Molecular recognition by natural macrocycles.: Part II.: Esterolytic activity and chiral discrimination of amino acid derivatives by the zwitterionic form of (+)-tubocurarine

The esterase and complexation properties of the zwitterionic form of a macrocyclic alkaloid (+)-tubocurarine possessing two phenolic nucleophilic groups are described. Cleavage of 4-nitrophenyl esters of N-protected phenylalanine enantiomers involves reaction paths with one and two alkaloid molecules. Substrate binding enantioselectivity is large and is opposite to the kinetic enantioselectivity, leading to the modest observed enantioselectivity of the reaction, which reaches a maximum (k(L)/k(D) approximate to 1.5) at ca. 0.002 mol dm(-3) alkaloid concentration and practically disappears on going to 0.01 mol dm(-3) alkaloid solution. Addition of boric acid initially enhances the reaction rate and enantiospecificity, but in more concentrated berate solutions the expected inhibition due to blocking of the phenolate groups is observed. For the first time reported for an alkaloid; the esterolytic activity of (+)-tubocurarine towards 4-nitrophenyl acetate fairs on a common Bronsted plot together with cyclodextrins and some synthetic macrocycles. Binding of enantiomers of differently charged derivatives of alanine, phenylalanine and beta-phenylethylamine to the zwitterionic form of(+)-tubocurarine in aqueous solution was-studied by H-1 NMR and fluorescence titration. The binding constants vary from <5 dm(3) mol(-1) for alanine to ca. 50 dm(3) mol(-1) for phenylalanine derivatives and the binding enantioselectivity Varies from marginal for N-acetylphenylalanine enantiomers to a quite notable, three-fold differentiation between L- and D-phenylalanine.

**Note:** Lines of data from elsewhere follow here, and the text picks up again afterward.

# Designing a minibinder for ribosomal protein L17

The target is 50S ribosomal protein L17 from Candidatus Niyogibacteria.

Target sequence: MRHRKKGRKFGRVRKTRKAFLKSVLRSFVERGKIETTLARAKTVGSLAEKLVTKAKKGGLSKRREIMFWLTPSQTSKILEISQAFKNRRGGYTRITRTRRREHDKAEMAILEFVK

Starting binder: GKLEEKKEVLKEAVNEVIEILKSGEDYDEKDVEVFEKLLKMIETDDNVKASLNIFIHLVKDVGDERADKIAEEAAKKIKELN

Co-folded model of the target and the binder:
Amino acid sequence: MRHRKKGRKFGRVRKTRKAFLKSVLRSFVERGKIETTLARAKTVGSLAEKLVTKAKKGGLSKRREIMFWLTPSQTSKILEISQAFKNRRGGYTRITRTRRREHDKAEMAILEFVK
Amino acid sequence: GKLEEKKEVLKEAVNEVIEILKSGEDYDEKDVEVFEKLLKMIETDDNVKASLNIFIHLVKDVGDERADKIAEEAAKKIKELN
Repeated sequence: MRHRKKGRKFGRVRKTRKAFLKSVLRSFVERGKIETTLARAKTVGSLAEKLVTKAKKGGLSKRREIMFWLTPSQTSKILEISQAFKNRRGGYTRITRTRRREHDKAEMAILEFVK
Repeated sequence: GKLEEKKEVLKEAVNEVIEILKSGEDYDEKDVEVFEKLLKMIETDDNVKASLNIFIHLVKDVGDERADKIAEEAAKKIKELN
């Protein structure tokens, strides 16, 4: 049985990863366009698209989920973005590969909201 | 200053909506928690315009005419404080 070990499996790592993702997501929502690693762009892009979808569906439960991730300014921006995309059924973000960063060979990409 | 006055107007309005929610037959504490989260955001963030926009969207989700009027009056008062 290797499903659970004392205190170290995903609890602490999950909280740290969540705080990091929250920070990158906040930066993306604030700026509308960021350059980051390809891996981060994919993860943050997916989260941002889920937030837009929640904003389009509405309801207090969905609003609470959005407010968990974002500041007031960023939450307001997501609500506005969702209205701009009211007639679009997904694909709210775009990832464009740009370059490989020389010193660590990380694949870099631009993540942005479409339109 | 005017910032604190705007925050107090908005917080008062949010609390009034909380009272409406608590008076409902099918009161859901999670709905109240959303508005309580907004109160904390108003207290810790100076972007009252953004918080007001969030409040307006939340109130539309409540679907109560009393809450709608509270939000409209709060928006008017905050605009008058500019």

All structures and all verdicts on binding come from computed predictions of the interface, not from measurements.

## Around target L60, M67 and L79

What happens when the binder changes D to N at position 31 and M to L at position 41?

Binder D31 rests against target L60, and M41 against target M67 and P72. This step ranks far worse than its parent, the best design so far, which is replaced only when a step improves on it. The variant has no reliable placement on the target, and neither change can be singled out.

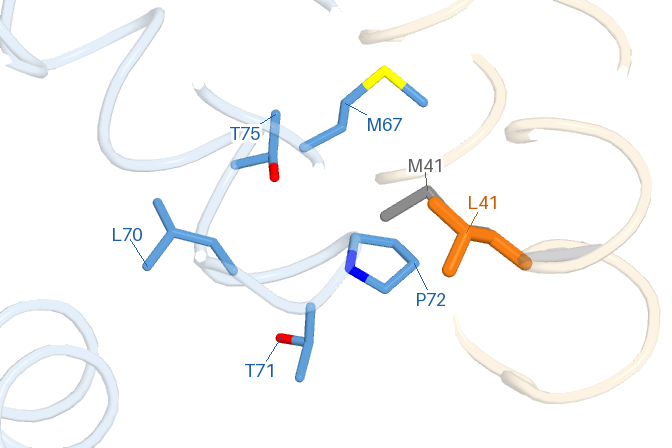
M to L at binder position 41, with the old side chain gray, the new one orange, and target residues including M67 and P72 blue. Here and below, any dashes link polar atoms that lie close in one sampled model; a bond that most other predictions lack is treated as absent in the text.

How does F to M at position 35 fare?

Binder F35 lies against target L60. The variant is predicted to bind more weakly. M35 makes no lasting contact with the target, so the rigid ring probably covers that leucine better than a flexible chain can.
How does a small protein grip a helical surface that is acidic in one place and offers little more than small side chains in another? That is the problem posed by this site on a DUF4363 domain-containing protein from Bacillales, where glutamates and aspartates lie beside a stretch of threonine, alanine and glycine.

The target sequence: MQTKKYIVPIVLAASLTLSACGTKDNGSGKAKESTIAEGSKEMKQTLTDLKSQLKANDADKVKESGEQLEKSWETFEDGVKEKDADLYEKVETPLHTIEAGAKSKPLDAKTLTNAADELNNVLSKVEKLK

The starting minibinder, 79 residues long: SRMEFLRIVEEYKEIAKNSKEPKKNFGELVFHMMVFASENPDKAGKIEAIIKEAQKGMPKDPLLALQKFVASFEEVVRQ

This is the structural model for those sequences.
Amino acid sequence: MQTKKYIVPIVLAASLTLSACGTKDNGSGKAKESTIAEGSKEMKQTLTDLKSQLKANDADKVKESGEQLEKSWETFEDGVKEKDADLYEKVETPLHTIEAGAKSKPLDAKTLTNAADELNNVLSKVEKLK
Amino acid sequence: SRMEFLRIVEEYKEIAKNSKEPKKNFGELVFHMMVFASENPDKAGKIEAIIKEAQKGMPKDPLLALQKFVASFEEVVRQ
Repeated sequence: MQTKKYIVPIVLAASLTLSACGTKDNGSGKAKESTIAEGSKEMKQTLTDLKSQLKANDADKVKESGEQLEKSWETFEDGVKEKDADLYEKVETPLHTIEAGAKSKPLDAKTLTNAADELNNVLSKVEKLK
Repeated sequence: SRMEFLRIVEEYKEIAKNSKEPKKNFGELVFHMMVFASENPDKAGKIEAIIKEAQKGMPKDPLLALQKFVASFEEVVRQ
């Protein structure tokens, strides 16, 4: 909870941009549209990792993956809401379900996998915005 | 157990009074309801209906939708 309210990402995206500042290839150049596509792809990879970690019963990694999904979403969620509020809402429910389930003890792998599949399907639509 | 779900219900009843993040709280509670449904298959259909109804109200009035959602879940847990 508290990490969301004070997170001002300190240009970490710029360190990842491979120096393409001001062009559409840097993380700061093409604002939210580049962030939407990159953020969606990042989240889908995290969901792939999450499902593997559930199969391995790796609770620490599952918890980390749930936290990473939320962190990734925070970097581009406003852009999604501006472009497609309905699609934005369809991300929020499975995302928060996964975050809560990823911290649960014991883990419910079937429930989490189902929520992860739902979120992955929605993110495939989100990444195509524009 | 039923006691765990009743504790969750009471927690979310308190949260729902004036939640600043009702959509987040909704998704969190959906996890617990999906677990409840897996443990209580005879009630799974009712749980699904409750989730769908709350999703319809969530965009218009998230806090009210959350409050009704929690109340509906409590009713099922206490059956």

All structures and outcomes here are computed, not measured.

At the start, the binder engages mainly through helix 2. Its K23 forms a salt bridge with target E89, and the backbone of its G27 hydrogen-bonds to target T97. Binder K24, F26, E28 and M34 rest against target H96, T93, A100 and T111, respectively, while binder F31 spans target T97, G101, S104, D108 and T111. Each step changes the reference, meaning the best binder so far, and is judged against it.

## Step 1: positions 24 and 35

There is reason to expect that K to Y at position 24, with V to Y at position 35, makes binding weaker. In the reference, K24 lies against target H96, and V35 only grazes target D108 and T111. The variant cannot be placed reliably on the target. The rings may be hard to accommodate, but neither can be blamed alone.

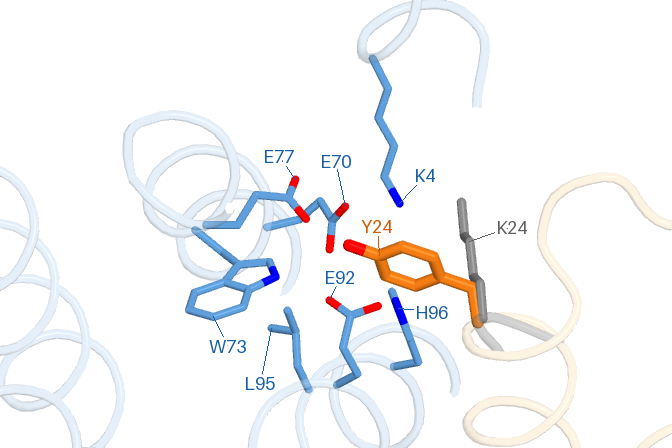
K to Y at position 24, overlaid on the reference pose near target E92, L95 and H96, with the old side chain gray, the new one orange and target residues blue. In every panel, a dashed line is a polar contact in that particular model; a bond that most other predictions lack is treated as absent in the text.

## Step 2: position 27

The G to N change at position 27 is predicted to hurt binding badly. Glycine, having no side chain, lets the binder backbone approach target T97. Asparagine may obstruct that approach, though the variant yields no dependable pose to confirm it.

While the enantiospecificity depends primarily on electrostatic interactions, the overall stability is determined by guest hydrophobicity. This conclusion was confirmed by docking calculations for enantiomers of phenylalanine. Addition of amino acid derivatives to solutions containing (+)-tubocurarine and highly fluorescent 8-anilinonaphthalenesulfonate anion leads to enantioselective spectral responses which are indicative of formation of ternary complexes.